> [Problem]: Repeat the listing below exactly. Pictures do not belong in the copy.

-- -- --

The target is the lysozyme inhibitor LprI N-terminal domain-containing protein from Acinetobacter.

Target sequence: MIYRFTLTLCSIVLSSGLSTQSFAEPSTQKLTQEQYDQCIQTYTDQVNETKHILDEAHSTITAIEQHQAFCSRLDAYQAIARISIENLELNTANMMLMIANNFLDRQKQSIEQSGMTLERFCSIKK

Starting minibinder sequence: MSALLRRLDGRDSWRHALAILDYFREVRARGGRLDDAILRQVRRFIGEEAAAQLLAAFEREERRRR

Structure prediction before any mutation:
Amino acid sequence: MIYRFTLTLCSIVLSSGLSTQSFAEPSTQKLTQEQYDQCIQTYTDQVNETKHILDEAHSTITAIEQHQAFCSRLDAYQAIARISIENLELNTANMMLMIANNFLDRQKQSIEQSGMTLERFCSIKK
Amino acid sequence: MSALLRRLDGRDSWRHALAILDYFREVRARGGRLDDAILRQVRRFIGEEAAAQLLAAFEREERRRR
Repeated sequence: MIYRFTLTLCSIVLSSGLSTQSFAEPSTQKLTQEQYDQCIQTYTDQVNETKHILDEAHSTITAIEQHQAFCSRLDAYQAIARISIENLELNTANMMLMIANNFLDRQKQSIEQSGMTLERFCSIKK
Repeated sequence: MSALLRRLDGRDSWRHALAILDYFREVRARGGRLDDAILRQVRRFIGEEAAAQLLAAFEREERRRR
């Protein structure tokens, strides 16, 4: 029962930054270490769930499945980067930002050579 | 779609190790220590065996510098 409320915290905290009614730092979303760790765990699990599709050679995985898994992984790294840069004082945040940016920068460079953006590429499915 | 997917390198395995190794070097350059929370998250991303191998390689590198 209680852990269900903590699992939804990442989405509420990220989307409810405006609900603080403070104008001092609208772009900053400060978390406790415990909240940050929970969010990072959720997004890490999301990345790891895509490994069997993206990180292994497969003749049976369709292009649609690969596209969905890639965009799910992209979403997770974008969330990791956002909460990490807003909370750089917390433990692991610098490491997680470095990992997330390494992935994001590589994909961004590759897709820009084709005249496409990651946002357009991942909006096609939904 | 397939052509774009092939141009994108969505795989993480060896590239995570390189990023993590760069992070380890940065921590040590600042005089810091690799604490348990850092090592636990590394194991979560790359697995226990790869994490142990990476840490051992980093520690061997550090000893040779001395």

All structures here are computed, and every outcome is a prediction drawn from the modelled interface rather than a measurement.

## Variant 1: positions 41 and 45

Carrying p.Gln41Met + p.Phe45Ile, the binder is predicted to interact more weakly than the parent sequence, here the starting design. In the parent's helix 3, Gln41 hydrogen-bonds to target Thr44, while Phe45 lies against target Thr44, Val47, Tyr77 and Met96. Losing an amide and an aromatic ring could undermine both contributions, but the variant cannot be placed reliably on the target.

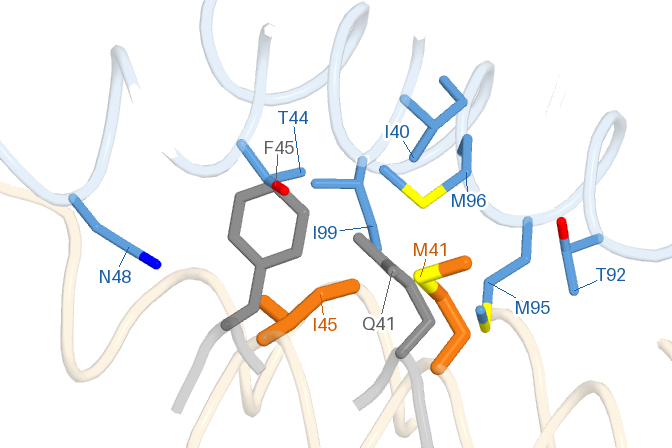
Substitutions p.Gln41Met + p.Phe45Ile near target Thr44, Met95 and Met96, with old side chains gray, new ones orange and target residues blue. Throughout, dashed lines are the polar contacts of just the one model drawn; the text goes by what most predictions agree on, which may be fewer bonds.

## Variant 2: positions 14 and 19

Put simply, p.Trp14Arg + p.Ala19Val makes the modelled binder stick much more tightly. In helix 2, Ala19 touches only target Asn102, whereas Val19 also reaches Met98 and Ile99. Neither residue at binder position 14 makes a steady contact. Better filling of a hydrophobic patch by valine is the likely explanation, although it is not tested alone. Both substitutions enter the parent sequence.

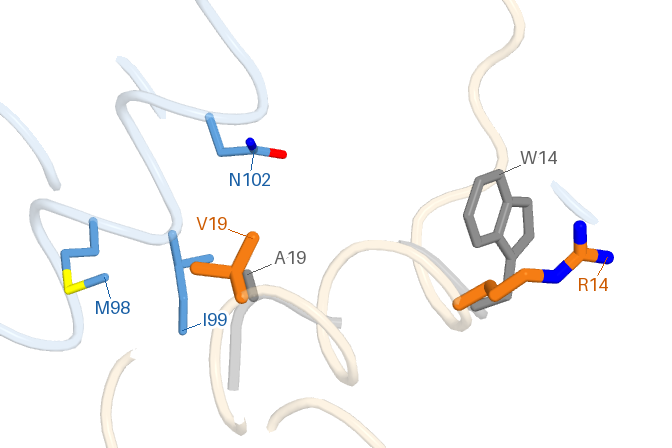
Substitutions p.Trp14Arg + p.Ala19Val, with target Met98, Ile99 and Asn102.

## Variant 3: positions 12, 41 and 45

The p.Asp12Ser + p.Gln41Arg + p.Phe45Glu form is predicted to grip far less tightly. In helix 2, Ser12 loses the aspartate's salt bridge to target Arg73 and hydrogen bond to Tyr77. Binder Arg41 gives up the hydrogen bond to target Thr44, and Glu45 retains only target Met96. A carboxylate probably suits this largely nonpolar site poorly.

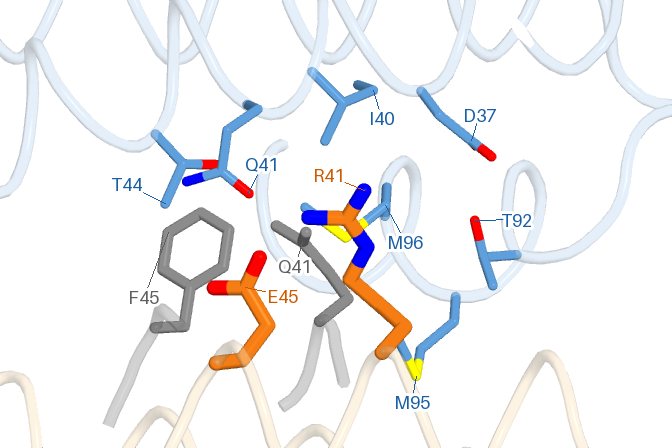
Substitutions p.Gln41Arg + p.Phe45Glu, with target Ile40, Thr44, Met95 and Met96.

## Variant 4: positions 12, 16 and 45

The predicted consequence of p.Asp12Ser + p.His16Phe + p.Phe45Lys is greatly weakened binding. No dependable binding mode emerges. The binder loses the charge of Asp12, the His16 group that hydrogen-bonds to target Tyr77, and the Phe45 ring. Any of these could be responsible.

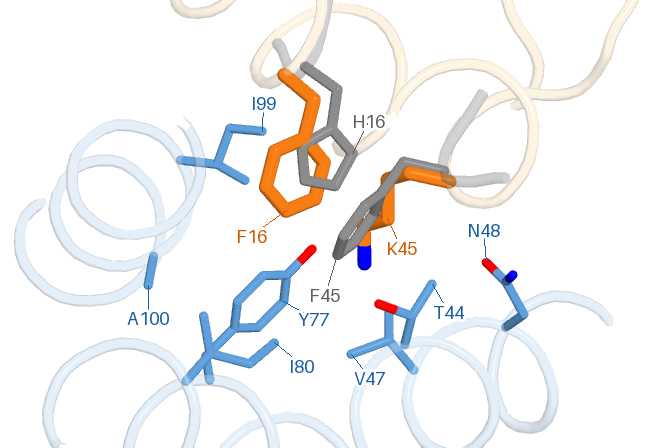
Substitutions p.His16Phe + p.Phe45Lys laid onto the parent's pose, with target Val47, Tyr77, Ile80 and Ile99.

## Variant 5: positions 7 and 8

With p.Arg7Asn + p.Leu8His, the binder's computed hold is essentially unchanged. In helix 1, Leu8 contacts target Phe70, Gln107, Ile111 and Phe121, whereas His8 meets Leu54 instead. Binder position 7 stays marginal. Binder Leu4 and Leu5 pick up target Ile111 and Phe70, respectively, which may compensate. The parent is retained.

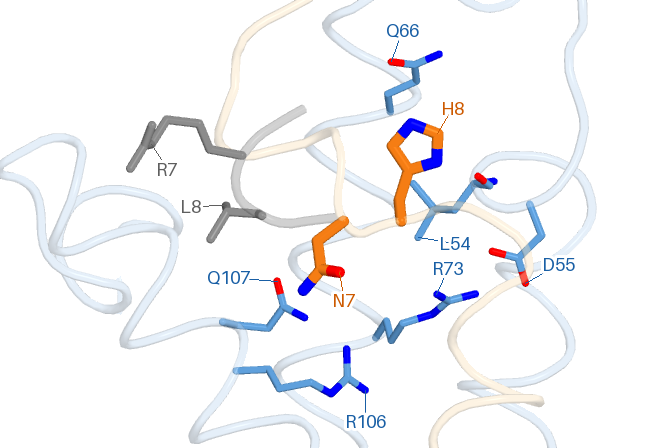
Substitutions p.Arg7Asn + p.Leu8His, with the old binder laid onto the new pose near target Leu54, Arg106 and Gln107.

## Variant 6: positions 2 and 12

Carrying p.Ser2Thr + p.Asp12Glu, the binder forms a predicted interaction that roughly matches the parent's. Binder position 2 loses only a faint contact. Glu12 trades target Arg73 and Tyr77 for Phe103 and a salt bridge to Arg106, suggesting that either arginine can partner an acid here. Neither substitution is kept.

-- -- --

> [Solution to this exercise]:
The target is the lysozyme inhibitor LprI N-terminal domain-containing protein from Acinetobacter.

Target sequence: MIYRFTLTLCSIVLSSGLSTQSFAEPSTQKLTQEQYDQCIQTYTDQVNETKHILDEAHSTITAIEQHQAFCSRLDAYQAIARISIENLELNTANMMLMIANNFLDRQKQSIEQSGMTLERFCSIKK

Starting minibinder sequence: MSALLRRLDGRDSWRHALAILDYFREVRARGGRLDDAILRQVRRFIGEEAAAQLLAAFEREERRRR

Structure prediction before any mutation:
Amino acid sequence: MIYRFTLTLCSIVLSSGLSTQSFAEPSTQKLTQEQYDQCIQTYTDQVNETKHILDEAHSTITAIEQHQAFCSRLDAYQAIARISIENLELNTANMMLMIANNFLDRQKQSIEQSGMTLERFCSIKK
Amino acid sequence: MSALLRRLDGRDSWRHALAILDYFREVRARGGRLDDAILRQVRRFIGEEAAAQLLAAFEREERRRR
Repeated sequence: MIYRFTLTLCSIVLSSGLSTQSFAEPSTQKLTQEQYDQCIQTYTDQVNETKHILDEAHSTITAIEQHQAFCSRLDAYQAIARISIENLELNTANMMLMIANNFLDRQKQSIEQSGMTLERFCSIKK
Repeated sequence: MSALLRRLDGRDSWRHALAILDYFREVRARGGRLDDAILRQVRRFIGEEAAAQLLAAFEREERRRR
């Protein structure tokens, strides 16, 4: 029962930054270490769930499945980067930002050579 | 779609190790220590065996510098 409320915290905290009614730092979303760790765990699990599709050679995985898994992984790294840069004082945040940016920068460079953006590429499915 | 997917390198395995190794070097350059929370998250991303191998390689590198 209680852990269900903590699992939804990442989405509420990220989307409810405006609900603080403070104008001092609208772009900053400060978390406790415990909240940050929970969010990072959720997004890490999301990345790891895509490994069997993206990180292994497969003749049976369709292009649609690969596209969905890639965009799910992209979403997770974008969330990791956002909460990490807003909370750089917390433990692991610098490491997680470095990992997330390494992935994001590589994909961004590759897709820009084709005249496409990651946002357009991942909006096609939904 | 397939052509774009092939141009994108969505795989993480060896590239995570390189990023993590760069992070380890940065921590040590600042005089810091690799604490348990850092090592636990590394194991979560790359697995226990790869994490142990990476840490051992980093520690061997550090000893040779001395």

All structures here are computed, and every outcome is a prediction drawn from the modelled interface rather than a measurement.

## Variant 1: positions 41 and 45

Carrying p.Gln41Met + p.Phe45Ile, the binder is predicted to interact more weakly than the parent sequence, here the starting design. In the parent's helix 3, Gln41 hydrogen-bonds to target Thr44, while Phe45 lies against target Thr44, Val47, Tyr77 and Met96. Losing an amide and an aromatic ring could undermine both contributions, but the variant cannot be placed reliably on the target.

Substitutions p.Gln41Met + p.Phe45Ile near target Thr44, Met95 and Met96, with old side chains gray, new ones orange and target residues blue. Throughout, dashed lines are the polar contacts of just the one model drawn; the text goes by what most predictions agree on, which may be fewer bonds.

## Variant 2: positions 14 and 19

Put simply, p.Trp14Arg + p.Ala19Val makes the modelled binder stick much more tightly. In helix 2, Ala19 touches only target Asn102, whereas Val19 also reaches Met98 and Ile99. Neither residue at binder position 14 makes a steady contact. Better filling of a hydrophobic patch by valine is the likely explanation, although it is not tested alone. Both substitutions enter the parent sequence.

Substitutions p.Trp14Arg + p.Ala19Val, with target Met98, Ile99 and Asn102.

## Variant 3: positions 12, 41 and 45

The p.Asp12Ser + p.Gln41Arg + p.Phe45Glu form is predicted to grip far less tightly. In helix 2, Ser12 loses the aspartate's salt bridge to target Arg73 and hydrogen bond to Tyr77. Binder Arg41 gives up the hydrogen bond to target Thr44, and Glu45 retains only target Met96. A carboxylate probably suits this largely nonpolar site poorly.

Substitutions p.Gln41Arg + p.Phe45Glu, with target Ile40, Thr44, Met95 and Met96.

## Variant 4: positions 12, 16 and 45

The predicted consequence of p.Asp12Ser + p.His16Phe + p.Phe45Lys is greatly weakened binding. No dependable binding mode emerges. The binder loses the charge of Asp12, the His16 group that hydrogen-bonds to target Tyr77, and the Phe45 ring. Any of these could be responsible.

Substitutions p.His16Phe + p.Phe45Lys laid onto the parent's pose, with target Val47, Tyr77, Ile80 and Ile99.

## Variant 5: positions 7 and 8

With p.Arg7Asn + p.Leu8His, the binder's computed hold is essentially unchanged. In helix 1, Leu8 contacts target Phe70, Gln107, Ile111 and Phe121, whereas His8 meets Leu54 instead. Binder position 7 stays marginal. Binder Leu4 and Leu5 pick up target Ile111 and Phe70, respectively, which may compensate. The parent is retained.

Substitutions p.Arg7Asn + p.Leu8His, with the old binder laid onto the new pose near target Leu54, Arg106 and Gln107.

## Variant 6: positions 2 and 12

Carrying p.Ser2Thr + p.Asp12Glu, the binder forms a predicted interaction that roughly matches the parent's. Binder position 2 loses only a faint contact. Glu12 trades target Arg73 and Tyr77 for Phe103 and a salt bridge to Arg106, suggesting that either arginine can partner an acid here. Neither substitution is kept.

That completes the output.